Pour décider si le prestataire avait une connaissance subjective de la fausseté des déclarations, la Commission ou le Conseil peuvent toutefois tenir compte du bon sens et de facteurs objectifs. En d’autres termes, si un prestataire prétend ignorer un fait connu du monde entier, le juge des faits peut, à bon droit, refuser de le croire et conclure qu’il connaissait bel et bien ce fait, malgré qu’il le nie. Le fait que le prestataire ignore une évidence peut donc mener à une inférence légitime selon laquelle il ment. Le critère appliqué n’est pas objectif pour autant; mais il permet de tenir compte d’éléments objectifs pour trancher la question de la connaissance subjective.

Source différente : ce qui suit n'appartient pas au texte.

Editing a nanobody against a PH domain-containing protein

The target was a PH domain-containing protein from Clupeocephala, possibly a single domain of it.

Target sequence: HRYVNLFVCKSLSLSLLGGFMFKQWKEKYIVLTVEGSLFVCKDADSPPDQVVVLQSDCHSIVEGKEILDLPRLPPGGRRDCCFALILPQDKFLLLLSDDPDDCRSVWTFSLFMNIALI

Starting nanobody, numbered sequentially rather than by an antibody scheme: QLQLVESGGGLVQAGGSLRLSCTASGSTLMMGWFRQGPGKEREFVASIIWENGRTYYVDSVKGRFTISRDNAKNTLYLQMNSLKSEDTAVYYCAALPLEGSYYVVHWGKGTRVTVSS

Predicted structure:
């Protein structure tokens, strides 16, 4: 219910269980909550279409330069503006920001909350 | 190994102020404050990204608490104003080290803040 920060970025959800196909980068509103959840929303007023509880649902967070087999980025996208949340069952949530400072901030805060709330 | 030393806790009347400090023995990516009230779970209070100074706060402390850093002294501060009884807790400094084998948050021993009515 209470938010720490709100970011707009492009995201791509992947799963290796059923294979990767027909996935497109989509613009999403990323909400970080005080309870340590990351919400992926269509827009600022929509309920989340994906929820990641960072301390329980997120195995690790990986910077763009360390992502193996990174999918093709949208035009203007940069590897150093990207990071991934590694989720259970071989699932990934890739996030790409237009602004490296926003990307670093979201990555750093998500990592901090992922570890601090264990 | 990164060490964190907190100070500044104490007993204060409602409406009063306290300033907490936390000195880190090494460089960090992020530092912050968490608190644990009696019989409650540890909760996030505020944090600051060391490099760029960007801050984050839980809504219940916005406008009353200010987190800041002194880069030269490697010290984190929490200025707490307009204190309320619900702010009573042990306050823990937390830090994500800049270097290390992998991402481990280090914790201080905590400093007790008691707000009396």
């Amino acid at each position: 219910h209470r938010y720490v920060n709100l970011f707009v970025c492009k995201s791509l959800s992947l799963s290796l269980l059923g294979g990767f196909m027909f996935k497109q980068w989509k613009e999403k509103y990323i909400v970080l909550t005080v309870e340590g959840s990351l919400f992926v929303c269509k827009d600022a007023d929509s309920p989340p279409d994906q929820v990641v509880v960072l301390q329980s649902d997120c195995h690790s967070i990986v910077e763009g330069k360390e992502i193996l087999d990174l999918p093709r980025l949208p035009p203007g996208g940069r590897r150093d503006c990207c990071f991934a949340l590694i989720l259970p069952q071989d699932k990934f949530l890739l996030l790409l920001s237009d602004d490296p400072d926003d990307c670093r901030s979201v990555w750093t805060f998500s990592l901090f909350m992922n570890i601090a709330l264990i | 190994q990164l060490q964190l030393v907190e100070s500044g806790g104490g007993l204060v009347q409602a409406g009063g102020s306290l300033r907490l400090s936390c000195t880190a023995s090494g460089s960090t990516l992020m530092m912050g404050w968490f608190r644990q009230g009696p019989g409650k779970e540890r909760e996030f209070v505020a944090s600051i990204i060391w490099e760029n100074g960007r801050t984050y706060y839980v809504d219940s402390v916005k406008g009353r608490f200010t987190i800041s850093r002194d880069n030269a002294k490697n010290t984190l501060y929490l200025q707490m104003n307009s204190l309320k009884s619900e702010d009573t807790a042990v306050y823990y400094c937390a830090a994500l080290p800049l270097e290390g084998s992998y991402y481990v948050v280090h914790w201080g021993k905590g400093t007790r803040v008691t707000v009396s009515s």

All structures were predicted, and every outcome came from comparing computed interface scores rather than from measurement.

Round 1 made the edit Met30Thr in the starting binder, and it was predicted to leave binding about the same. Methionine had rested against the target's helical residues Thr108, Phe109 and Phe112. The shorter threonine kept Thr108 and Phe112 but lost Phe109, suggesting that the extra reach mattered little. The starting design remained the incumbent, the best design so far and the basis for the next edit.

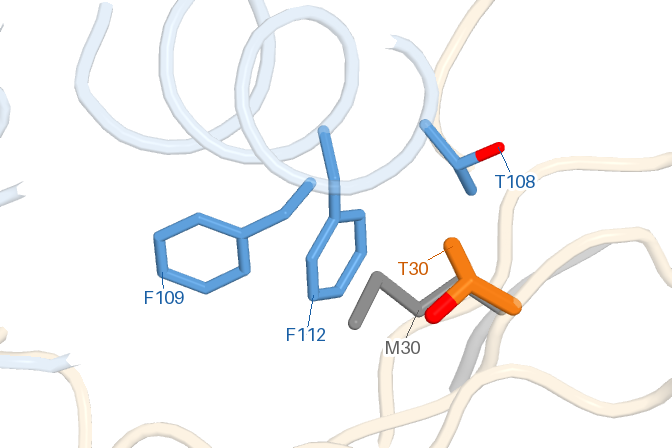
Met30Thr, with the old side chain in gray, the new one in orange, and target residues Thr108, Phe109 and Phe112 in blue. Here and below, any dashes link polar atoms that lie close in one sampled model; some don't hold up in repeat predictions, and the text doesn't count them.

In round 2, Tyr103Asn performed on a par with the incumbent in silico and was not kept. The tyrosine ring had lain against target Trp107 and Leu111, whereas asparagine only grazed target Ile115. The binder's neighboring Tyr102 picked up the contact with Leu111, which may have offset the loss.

[12]           En l’occurrence, j’estime que le TSS-DA a erré tant dans son interprétation que dans son application de l’alinéa 38(1)a).

[13]           D’une part, le TSS-DG a introduit un élément de fraude dans son analyse du comportement du défendeur que le libellé de l’alinéa 38(1)a) ne justifie pas. Ainsi a-t-il noté à plus d’une reprise qu’il croyait le défendeur lorsqu’il affirme « n’avoir jamais voulu frauder sciemment l’assurance-emploi en faisant des déclarations erronées » (voir Décision du TSS-DG aux paras. 37 et 59). Retenant de son témoignage qu’il est un homme intègre, il a estimé « plus qu’improbable que [le défendeur] ait choisi délibérément de risquer d’entacher sa réputation en commettant un acte frauduleux » (au para. 56). Loin d’exprimer son désaccord avec cette approche, comme l’y avait invité le Procureur général, le TSS-DA s’est contenté de reproduire les conclusions fautives du TSS-DG et s’est dit d’avis que la décision était conforme aux dispositions législatives et à la jurisprudence.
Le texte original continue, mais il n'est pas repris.